• **Task to complete**
Exact transcription with no images: write out all of the entries below.

[Data excerpts]
■ ■ ■ ■ ■

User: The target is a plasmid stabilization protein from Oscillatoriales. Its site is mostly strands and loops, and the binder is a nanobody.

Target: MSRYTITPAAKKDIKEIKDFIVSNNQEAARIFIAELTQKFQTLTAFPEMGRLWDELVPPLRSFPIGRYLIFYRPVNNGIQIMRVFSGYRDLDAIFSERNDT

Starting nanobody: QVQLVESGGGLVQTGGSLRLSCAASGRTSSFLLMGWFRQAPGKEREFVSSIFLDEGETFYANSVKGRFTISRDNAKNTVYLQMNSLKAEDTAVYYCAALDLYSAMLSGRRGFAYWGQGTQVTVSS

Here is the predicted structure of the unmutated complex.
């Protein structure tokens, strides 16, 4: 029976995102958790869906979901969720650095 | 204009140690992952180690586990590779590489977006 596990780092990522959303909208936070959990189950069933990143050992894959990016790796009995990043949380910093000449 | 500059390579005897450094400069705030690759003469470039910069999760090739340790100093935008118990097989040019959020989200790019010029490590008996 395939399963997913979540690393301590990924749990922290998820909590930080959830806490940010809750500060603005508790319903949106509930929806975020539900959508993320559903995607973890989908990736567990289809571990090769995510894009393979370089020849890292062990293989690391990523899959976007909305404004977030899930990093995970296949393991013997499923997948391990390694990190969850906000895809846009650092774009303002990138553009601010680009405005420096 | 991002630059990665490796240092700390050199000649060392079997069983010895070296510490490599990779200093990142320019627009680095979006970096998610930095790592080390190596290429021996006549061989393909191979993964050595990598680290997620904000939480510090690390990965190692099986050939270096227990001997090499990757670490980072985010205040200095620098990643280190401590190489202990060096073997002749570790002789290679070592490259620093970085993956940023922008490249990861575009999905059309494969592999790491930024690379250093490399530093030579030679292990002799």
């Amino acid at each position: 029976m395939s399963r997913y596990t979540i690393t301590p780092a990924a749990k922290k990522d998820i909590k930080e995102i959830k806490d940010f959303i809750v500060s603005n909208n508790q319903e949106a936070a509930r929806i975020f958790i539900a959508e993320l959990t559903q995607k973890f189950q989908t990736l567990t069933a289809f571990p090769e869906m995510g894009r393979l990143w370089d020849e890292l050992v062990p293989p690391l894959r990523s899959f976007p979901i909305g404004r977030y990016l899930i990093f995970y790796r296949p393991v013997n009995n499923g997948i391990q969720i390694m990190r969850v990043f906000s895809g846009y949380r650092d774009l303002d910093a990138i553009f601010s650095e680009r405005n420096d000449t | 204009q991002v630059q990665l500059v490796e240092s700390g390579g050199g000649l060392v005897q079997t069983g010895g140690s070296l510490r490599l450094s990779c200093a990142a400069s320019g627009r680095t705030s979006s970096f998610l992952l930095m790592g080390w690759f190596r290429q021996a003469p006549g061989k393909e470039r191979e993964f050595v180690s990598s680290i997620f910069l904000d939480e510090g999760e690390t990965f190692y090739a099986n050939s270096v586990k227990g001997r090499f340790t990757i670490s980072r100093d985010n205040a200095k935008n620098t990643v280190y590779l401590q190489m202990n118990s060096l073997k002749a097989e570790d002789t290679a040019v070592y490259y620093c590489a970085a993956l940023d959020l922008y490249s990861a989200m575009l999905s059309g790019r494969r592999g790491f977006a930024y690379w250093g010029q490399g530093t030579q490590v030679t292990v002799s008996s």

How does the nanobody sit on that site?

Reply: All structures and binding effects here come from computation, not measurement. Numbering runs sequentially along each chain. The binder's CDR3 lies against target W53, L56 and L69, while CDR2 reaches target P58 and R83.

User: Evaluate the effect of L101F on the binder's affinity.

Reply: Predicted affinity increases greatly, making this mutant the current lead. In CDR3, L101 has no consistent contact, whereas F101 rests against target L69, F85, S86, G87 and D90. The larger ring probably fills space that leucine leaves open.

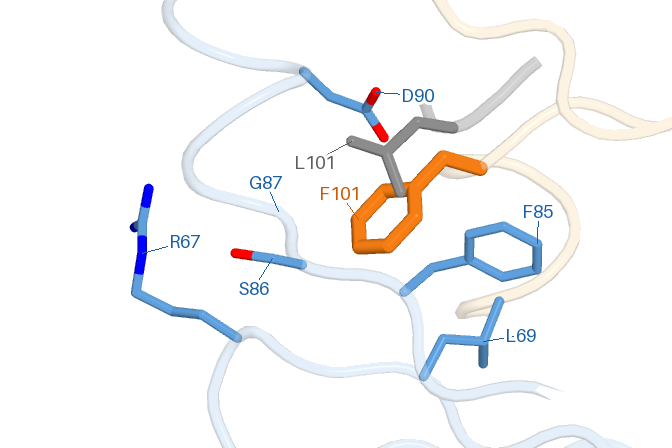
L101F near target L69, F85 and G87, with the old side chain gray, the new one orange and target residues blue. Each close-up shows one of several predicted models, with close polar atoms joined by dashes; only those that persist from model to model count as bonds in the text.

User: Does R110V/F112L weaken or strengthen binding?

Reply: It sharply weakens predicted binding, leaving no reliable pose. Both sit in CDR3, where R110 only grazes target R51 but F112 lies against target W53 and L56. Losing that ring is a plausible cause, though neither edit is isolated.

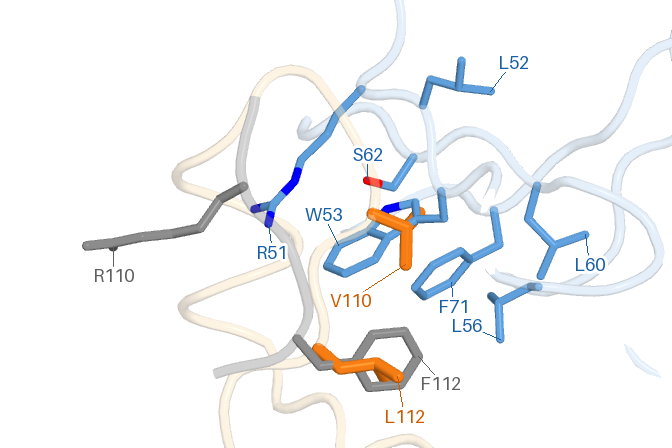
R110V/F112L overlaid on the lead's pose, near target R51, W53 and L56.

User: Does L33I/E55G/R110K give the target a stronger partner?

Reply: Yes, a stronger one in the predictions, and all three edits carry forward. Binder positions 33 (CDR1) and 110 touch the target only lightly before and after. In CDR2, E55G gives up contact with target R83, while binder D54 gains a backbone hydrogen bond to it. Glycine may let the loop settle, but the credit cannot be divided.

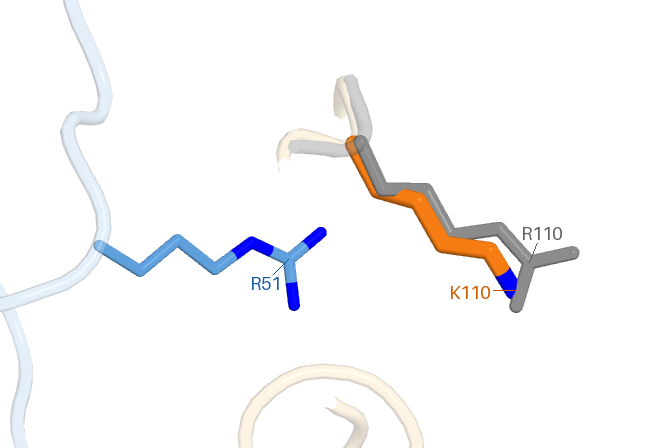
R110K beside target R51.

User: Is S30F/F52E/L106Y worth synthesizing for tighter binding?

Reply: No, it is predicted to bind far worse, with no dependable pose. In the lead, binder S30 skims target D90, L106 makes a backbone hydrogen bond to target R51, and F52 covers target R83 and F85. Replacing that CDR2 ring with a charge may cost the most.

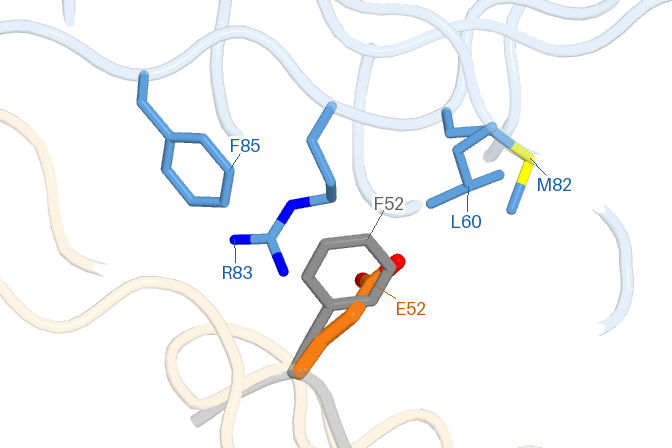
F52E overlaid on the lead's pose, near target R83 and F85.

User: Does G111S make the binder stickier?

■ ■ ■ ■ ■

• **Answer section**
User: The target is a plasmid stabilization protein from Oscillatoriales. Its site is mostly strands and loops, and the binder is a nanobody.

Target: MSRYTITPAAKKDIKEIKDFIVSNNQEAARIFIAELTQKFQTLTAFPEMGRLWDELVPPLRSFPIGRYLIFYRPVNNGIQIMRVFSGYRDLDAIFSERNDT

Starting nanobody: QVQLVESGGGLVQTGGSLRLSCAASGRTSSFLLMGWFRQAPGKEREFVSSIFLDEGETFYANSVKGRFTISRDNAKNTVYLQMNSLKAEDTAVYYCAALDLYSAMLSGRRGFAYWGQGTQVTVSS

Here is the predicted structure of the unmutated complex.
């Protein structure tokens, strides 16, 4: 029976995102958790869906979901969720650095 | 204009140690992952180690586990590779590489977006 596990780092990522959303909208936070959990189950069933990143050992894959990016790796009995990043949380910093000449 | 500059390579005897450094400069705030690759003469470039910069999760090739340790100093935008118990097989040019959020989200790019010029490590008996 395939399963997913979540690393301590990924749990922290998820909590930080959830806490940010809750500060603005508790319903949106509930929806975020539900959508993320559903995607973890989908990736567990289809571990090769995510894009393979370089020849890292062990293989690391990523899959976007909305404004977030899930990093995970296949393991013997499923997948391990390694990190969850906000895809846009650092774009303002990138553009601010680009405005420096 | 991002630059990665490796240092700390050199000649060392079997069983010895070296510490490599990779200093990142320019627009680095979006970096998610930095790592080390190596290429021996006549061989393909191979993964050595990598680290997620904000939480510090690390990965190692099986050939270096227990001997090499990757670490980072985010205040200095620098990643280190401590190489202990060096073997002749570790002789290679070592490259620093970085993956940023922008490249990861575009999905059309494969592999790491930024690379250093490399530093030579030679292990002799």
């Amino acid at each position: 029976m395939s399963r997913y596990t979540i690393t301590p780092a990924a749990k922290k990522d998820i909590k930080e995102i959830k806490d940010f959303i809750v500060s603005n909208n508790q319903e949106a936070a509930r929806i975020f958790i539900a959508e993320l959990t559903q995607k973890f189950q989908t990736l567990t069933a289809f571990p090769e869906m995510g894009r393979l990143w370089d020849e890292l050992v062990p293989p690391l894959r990523s899959f976007p979901i909305g404004r977030y990016l899930i990093f995970y790796r296949p393991v013997n009995n499923g997948i391990q969720i390694m990190r969850v990043f906000s895809g846009y949380r650092d774009l303002d910093a990138i553009f601010s650095e680009r405005n420096d000449t | 204009q991002v630059q990665l500059v490796e240092s700390g390579g050199g000649l060392v005897q079997t069983g010895g140690s070296l510490r490599l450094s990779c200093a990142a400069s320019g627009r680095t705030s979006s970096f998610l992952l930095m790592g080390w690759f190596r290429q021996a003469p006549g061989k393909e470039r191979e993964f050595v180690s990598s680290i997620f910069l904000d939480e510090g999760e690390t990965f190692y090739a099986n050939s270096v586990k227990g001997r090499f340790t990757i670490s980072r100093d985010n205040a200095k935008n620098t990643v280190y590779l401590q190489m202990n118990s060096l073997k002749a097989e570790d002789t290679a040019v070592y490259y620093c590489a970085a993956l940023d959020l922008y490249s990861a989200m575009l999905s059309g790019r494969r592999g790491f977006a930024y690379w250093g010029q490399g530093t030579q490590v030679t292990v002799s008996s």

How does the nanobody sit on that site?

Reply: All structures and binding effects here come from computation, not measurement. Numbering runs sequentially along each chain. The binder's CDR3 lies against target W53, L56 and L69, while CDR2 reaches target P58 and R83.

User: Evaluate the effect of L101F on the binder's affinity.

Reply: Predicted affinity increases greatly, making this mutant the current lead. In CDR3, L101 has no consistent contact, whereas F101 rests against target L69, F85, S86, G87 and D90. The larger ring probably fills space that leucine leaves open.

L101F near target L69, F85 and G87, with the old side chain gray, the new one orange and target residues blue. Each close-up shows one of several predicted models, with close polar atoms joined by dashes; only those that persist from model to model count as bonds in the text.

User: Does R110V/F112L weaken or strengthen binding?

Reply: It sharply weakens predicted binding, leaving no reliable pose. Both sit in CDR3, where R110 only grazes target R51 but F112 lies against target W53 and L56. Losing that ring is a plausible cause, though neither edit is isolated.

R110V/F112L overlaid on the lead's pose, near target R51, W53 and L56.

User: Does L33I/E55G/R110K give the target a stronger partner?

Reply: Yes, a stronger one in the predictions, and all three edits carry forward. Binder positions 33 (CDR1) and 110 touch the target only lightly before and after. In CDR2, E55G gives up contact with target R83, while binder D54 gains a backbone hydrogen bond to it. Glycine may let the loop settle, but the credit cannot be divided.

R110K beside target R51.

User: Is S30F/F52E/L106Y worth synthesizing for tighter binding?

Reply: No, it is predicted to bind far worse, with no dependable pose. In the lead, binder S30 skims target D90, L106 makes a backbone hydrogen bond to target R51, and F52 covers target R83 and F85. Replacing that CDR2 ring with a charge may cost the most.

F52E overlaid on the lead's pose, near target R83 and F85.

User: Does G111S make the binder stickier?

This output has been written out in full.